*** Opening AVAILABLE DATA ***
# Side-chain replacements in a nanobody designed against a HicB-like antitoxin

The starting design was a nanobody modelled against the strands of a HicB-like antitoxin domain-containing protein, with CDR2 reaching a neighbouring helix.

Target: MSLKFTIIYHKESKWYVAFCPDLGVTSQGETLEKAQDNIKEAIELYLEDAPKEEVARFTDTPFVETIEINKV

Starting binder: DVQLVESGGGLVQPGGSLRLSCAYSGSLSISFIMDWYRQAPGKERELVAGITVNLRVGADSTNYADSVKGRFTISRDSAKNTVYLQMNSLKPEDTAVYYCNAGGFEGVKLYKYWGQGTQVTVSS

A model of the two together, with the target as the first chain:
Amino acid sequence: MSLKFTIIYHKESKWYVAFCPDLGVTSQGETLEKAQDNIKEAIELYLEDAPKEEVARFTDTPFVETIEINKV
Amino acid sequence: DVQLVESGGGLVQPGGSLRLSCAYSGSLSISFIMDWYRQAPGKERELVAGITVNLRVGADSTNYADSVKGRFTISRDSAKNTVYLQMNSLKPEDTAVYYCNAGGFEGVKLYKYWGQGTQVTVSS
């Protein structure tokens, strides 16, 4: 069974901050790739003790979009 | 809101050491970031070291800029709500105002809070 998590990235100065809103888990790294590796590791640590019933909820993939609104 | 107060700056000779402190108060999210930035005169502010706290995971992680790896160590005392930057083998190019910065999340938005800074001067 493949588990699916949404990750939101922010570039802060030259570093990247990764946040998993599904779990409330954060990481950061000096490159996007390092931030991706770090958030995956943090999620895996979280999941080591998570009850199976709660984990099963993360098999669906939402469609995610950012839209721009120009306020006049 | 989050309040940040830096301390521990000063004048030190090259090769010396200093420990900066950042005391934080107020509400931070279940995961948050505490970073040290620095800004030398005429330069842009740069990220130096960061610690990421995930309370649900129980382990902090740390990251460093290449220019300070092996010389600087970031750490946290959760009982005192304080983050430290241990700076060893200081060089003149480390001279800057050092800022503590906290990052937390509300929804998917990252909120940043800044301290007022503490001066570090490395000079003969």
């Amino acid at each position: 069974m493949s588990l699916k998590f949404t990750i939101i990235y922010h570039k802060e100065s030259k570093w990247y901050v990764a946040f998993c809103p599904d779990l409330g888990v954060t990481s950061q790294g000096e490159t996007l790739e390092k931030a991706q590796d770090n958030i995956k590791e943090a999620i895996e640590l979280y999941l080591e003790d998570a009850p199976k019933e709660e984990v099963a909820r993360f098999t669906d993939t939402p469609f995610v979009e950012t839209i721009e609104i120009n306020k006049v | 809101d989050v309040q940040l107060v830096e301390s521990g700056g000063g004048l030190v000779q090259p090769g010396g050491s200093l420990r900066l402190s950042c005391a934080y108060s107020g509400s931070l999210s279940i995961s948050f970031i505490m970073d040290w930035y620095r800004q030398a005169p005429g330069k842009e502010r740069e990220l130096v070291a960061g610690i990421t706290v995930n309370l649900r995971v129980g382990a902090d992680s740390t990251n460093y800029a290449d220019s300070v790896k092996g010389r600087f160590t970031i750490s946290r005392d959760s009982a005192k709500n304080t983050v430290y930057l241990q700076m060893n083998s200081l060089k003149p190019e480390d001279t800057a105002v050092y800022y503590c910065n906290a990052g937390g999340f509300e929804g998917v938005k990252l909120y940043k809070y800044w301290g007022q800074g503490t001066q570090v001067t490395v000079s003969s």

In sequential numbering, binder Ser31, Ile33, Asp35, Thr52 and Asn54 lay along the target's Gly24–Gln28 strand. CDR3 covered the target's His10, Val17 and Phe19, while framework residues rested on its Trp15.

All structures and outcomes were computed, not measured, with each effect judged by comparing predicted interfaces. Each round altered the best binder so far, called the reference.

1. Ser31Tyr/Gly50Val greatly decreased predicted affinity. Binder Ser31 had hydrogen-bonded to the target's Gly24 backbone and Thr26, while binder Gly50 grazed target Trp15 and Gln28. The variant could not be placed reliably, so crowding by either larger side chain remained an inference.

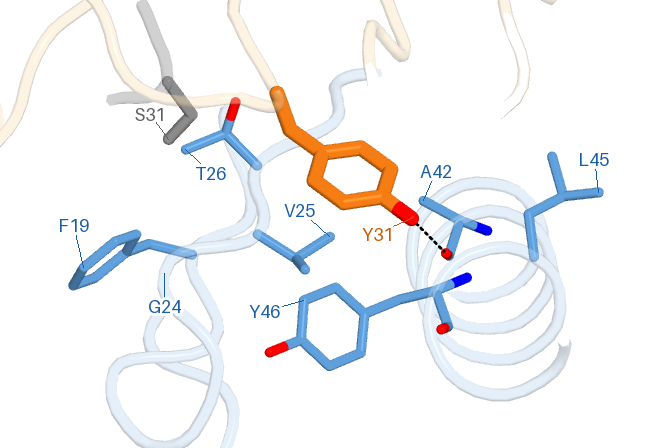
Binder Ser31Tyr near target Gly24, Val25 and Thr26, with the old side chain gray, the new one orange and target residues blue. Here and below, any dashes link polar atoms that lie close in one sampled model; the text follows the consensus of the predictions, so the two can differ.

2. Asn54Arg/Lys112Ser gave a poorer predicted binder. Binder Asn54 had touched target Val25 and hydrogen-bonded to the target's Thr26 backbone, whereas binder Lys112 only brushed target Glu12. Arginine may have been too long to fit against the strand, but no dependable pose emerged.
*** Closing AVAILABLE DATA ***
Of all the material above, only the lines from the one that has "1. Ser31Tyr/Gly50Val greatly" down to the one that has "Binder Ser31Tyr near" are to be written out, exactly and with both ends included. Pictures are skipped.

1. Ser31Tyr/Gly50Val greatly decreased predicted affinity. Binder Ser31 had hydrogen-bonded to the target's Gly24 backbone and Thr26, while binder Gly50 grazed target Trp15 and Gln28. The variant could not be placed reliably, so crowding by either larger side chain remained an inference.

Binder Ser31Tyr near target Gly24, Val25 and Thr26, with the old side chain gray, the new one orange and target residues blue. Here and below, any dashes link polar atoms that lie close in one sampled model; the text follows the consensus of the predictions, so the two can differ.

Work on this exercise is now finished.